聯想到之前的宇智波事件,還有那個有着可以看到過去未來的寫輪眼的白澤,只要稍微一想,轉寢小春馬上就可以確定,團藏下手的對象就是那個在猿飛日斬保護下的白澤。
然後再看看辦公室內的局勢,大晚上的,猿飛日斬和一個小孩單獨待在這裡聊天,那麼幸村的身份就很清楚了。
雖然沒見過白澤的真實相貌,但轉寢小春敢用自己的節操保證,這個孩子就是那個神秘的白澤。
“沒錯。”
猿飛日斬點了點頭,沒有再隱瞞,今晚的事情出來之後,他就知道,幸村的身份保不住了,或者說至少是在這幾個知情者的眼裡保不住了。
不過這也是說着好聽,實際上,除了轉寢小春以外,其他的人哪個不知道幸村的身份?
猿飛日斬一開始就知道,鼬自己猜出來了,團藏靠手下打探出來了,真正矇在鼓裡的,其實也只有轉寢小春和逝世的水戸門炎。
而現在,只不過是讓知情者再多一個而已。
“這是宇智波幸村,也就是白澤。
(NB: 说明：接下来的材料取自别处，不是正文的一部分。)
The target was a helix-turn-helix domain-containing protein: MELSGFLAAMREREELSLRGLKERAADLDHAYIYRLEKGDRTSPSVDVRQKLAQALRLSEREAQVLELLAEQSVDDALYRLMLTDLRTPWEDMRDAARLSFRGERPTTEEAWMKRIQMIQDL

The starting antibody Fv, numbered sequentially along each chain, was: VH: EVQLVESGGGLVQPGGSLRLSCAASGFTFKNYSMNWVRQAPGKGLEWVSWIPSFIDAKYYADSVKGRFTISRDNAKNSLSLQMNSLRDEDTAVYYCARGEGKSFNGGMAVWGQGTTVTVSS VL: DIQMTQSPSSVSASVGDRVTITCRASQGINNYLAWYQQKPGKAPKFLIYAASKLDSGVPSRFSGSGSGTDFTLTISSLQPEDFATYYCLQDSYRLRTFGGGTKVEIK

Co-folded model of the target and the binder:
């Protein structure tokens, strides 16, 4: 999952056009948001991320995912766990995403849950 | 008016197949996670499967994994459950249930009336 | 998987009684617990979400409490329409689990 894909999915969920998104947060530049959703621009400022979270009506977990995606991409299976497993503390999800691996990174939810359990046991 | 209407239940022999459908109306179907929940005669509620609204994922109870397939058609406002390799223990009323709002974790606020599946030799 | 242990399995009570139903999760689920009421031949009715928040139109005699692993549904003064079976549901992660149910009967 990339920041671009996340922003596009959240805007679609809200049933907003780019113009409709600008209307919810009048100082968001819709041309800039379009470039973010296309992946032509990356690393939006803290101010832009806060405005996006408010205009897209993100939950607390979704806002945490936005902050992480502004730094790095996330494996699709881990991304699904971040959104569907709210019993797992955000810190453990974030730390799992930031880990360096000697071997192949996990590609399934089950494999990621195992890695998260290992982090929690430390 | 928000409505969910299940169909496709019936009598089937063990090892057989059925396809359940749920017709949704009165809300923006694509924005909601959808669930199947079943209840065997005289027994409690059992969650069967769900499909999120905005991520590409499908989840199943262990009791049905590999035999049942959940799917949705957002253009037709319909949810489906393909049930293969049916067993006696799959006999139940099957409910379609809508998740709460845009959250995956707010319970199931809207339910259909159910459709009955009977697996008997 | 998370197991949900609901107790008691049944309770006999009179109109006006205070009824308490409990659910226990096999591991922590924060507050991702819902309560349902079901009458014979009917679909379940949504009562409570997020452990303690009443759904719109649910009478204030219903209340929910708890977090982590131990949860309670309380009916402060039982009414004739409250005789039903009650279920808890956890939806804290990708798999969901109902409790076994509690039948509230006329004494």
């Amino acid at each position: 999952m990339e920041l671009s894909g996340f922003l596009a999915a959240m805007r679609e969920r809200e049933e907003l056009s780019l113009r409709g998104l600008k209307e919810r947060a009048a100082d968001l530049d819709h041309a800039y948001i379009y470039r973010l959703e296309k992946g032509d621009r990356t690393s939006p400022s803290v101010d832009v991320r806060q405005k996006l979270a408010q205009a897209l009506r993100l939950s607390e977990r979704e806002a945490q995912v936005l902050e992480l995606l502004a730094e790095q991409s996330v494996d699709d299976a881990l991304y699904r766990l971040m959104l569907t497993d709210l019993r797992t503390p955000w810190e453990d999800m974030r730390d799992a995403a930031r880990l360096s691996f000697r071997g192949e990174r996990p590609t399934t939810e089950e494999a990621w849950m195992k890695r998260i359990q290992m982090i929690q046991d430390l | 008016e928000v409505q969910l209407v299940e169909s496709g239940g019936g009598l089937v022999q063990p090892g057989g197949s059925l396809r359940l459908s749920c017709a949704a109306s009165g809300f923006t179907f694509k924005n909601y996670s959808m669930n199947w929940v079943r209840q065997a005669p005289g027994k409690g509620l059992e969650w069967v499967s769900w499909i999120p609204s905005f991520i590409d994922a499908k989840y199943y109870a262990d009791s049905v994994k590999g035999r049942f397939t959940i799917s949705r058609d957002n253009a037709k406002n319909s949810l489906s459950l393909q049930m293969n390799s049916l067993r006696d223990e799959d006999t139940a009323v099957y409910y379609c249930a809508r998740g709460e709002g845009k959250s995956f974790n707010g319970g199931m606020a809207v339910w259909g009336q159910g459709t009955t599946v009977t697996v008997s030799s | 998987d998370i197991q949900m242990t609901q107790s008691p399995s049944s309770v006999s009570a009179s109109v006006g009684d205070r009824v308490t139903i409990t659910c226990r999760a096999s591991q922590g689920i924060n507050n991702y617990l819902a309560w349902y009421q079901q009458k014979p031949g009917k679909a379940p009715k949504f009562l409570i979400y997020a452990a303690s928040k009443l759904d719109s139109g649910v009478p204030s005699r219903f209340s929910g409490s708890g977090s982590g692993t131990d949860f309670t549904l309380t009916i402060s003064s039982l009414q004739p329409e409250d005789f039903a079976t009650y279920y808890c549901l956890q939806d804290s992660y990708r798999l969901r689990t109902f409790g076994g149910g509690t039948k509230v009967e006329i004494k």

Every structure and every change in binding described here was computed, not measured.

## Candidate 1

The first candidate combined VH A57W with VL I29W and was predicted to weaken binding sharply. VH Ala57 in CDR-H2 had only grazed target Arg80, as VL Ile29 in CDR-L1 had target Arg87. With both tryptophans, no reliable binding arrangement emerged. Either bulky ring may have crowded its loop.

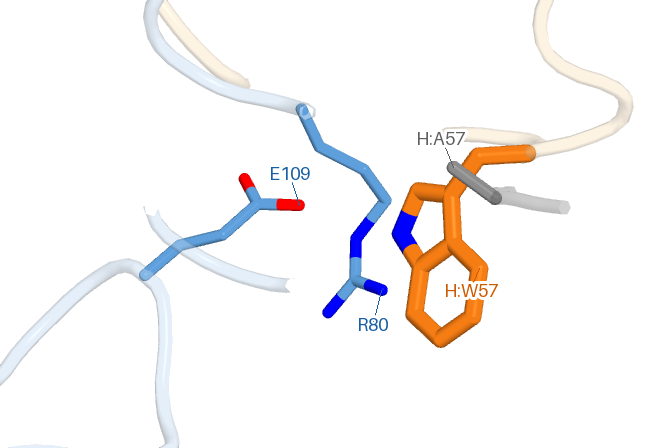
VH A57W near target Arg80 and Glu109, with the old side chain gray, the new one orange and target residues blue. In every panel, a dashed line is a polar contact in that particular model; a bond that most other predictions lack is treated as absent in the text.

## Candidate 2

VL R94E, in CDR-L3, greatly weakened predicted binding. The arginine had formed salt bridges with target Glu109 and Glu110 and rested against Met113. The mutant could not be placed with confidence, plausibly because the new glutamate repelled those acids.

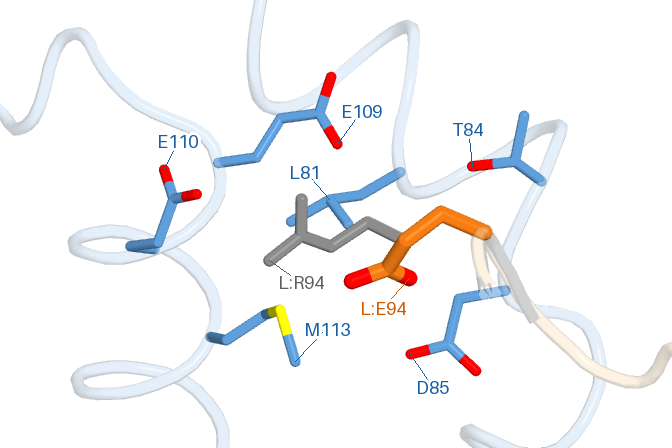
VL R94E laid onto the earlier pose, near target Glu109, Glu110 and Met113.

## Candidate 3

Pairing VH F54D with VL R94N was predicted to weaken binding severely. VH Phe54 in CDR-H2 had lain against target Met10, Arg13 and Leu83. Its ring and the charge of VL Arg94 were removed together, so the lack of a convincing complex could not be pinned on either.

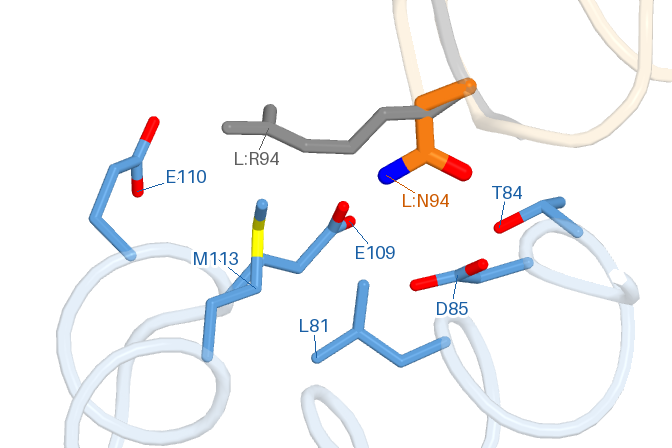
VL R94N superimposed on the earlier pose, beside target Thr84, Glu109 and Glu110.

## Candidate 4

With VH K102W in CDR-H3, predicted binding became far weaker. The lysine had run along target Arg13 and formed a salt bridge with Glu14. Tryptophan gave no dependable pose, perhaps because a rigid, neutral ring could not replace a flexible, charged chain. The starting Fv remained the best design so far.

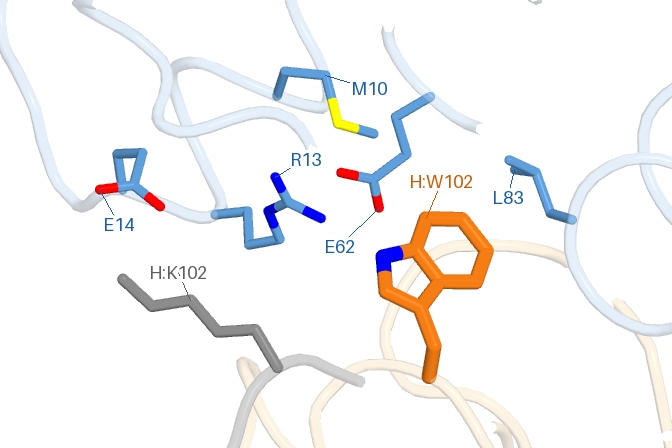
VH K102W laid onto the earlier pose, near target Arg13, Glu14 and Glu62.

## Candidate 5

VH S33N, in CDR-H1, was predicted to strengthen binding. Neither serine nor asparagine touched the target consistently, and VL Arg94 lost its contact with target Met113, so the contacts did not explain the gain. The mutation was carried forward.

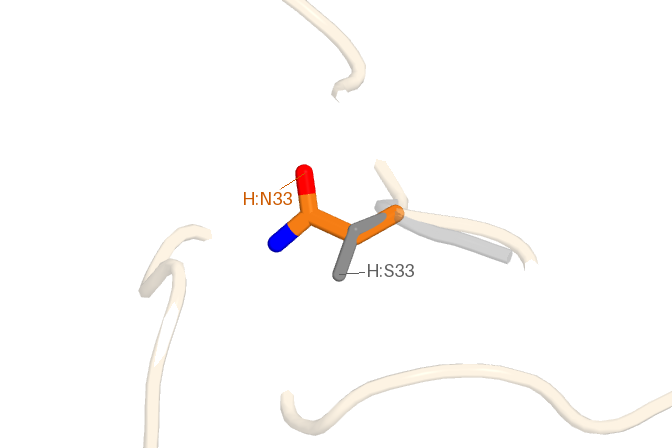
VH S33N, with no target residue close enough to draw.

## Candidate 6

”
猿飛日斬點了點頭,指着幸村介紹道。
“嗯。”
轉寢小春露出一副果然如此的表情,上下打量着這個不到十歲,卻掌握着衆多機密的宇智波,深邃的眼眸中看不出來心裡在想着什麼。
“這麼說來,今晚的事件都是因爲這個孩子的原因了。”
“是的。”
猿飛日斬再次點點頭,然後按照幸村之前的描述,大致說明了一下這天晚上發生的具體事件。
“果然啊……”
聽完幸村的遭遇,轉寢小春也不禁低嘆一聲,蒼老的面容上露出一抹愁色,她沉吟了片刻,然後擡起頭,與猿飛日斬對視一眼,兩人都明顯可以看到對方眼裡閃過的那一抹失望。
團藏最終還是走到了這一步。
這一刻,兩人心中如此感嘆道。
實際上,對於團藏的做法,猿飛日斬並不是沒有預見,畢竟是幾十年的好友,團藏對猿飛日斬很瞭解,猿飛日斬對團藏又何嘗不是一樣。否則的話,他也不會設計下專門針對團藏的陷阱。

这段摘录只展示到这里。